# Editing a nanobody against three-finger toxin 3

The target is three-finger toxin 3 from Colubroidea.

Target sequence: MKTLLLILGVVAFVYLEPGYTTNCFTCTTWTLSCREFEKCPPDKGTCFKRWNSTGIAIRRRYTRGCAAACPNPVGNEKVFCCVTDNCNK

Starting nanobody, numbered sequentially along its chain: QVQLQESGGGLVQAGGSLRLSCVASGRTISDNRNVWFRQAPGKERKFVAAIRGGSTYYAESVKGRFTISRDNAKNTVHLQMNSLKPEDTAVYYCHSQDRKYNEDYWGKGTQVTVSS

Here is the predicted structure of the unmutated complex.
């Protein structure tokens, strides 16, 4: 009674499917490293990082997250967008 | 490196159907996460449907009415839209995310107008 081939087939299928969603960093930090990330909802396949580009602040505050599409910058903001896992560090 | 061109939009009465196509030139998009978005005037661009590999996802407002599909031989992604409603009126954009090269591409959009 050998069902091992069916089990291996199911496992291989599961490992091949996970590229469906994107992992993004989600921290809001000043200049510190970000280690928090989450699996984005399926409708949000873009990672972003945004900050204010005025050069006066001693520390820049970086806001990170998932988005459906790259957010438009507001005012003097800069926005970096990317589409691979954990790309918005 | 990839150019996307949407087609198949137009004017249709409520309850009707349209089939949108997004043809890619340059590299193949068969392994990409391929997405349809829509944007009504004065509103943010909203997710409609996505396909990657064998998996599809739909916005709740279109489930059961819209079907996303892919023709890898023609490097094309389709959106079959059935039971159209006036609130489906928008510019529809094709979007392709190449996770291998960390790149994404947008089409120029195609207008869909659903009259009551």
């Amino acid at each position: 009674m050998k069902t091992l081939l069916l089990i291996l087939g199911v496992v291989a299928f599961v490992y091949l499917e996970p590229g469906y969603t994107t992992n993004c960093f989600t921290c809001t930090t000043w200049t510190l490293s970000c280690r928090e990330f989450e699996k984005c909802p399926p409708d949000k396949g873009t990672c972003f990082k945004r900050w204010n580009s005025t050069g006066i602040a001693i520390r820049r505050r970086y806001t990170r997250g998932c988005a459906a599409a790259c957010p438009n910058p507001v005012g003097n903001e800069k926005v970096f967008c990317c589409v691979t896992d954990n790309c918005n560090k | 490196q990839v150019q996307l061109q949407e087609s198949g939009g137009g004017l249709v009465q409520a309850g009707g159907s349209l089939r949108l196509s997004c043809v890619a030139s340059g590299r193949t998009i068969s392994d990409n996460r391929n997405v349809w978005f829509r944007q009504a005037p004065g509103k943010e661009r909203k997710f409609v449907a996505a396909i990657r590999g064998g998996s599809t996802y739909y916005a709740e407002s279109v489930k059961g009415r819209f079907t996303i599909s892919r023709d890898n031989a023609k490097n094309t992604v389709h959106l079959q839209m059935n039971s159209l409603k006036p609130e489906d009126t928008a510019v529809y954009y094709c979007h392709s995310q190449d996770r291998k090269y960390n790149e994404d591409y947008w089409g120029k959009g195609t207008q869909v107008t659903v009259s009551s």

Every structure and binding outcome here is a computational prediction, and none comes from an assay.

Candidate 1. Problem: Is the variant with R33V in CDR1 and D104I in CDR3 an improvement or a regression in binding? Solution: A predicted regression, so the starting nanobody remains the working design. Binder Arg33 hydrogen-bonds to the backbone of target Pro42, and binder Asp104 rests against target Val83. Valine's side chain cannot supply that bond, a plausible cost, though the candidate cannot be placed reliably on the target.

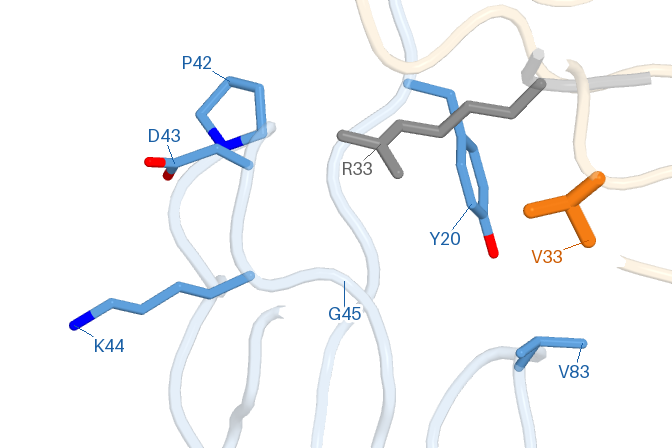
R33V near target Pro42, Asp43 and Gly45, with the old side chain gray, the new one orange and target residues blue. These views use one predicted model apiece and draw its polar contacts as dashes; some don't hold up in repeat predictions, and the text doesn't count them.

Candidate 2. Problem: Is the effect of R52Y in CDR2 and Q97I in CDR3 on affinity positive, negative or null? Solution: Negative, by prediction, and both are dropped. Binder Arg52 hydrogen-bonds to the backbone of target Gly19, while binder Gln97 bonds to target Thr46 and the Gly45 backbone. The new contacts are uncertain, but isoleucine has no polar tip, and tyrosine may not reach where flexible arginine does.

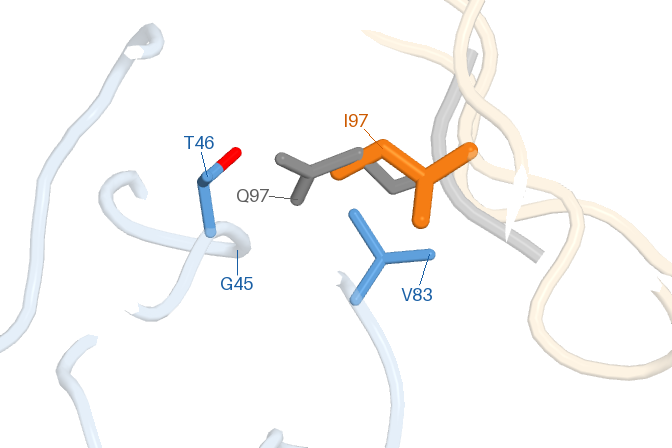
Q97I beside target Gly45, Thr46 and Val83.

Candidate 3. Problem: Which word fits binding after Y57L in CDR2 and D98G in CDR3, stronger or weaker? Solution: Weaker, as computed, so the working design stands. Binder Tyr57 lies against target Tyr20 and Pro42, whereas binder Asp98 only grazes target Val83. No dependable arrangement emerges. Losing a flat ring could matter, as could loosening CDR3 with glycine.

Task goal: Within the lines above, find those holding the word "toxin" and copy them.

Answer box:
# Editing a nanobody against three-finger toxin 3
The target is three-finger toxin 3 from Colubroidea.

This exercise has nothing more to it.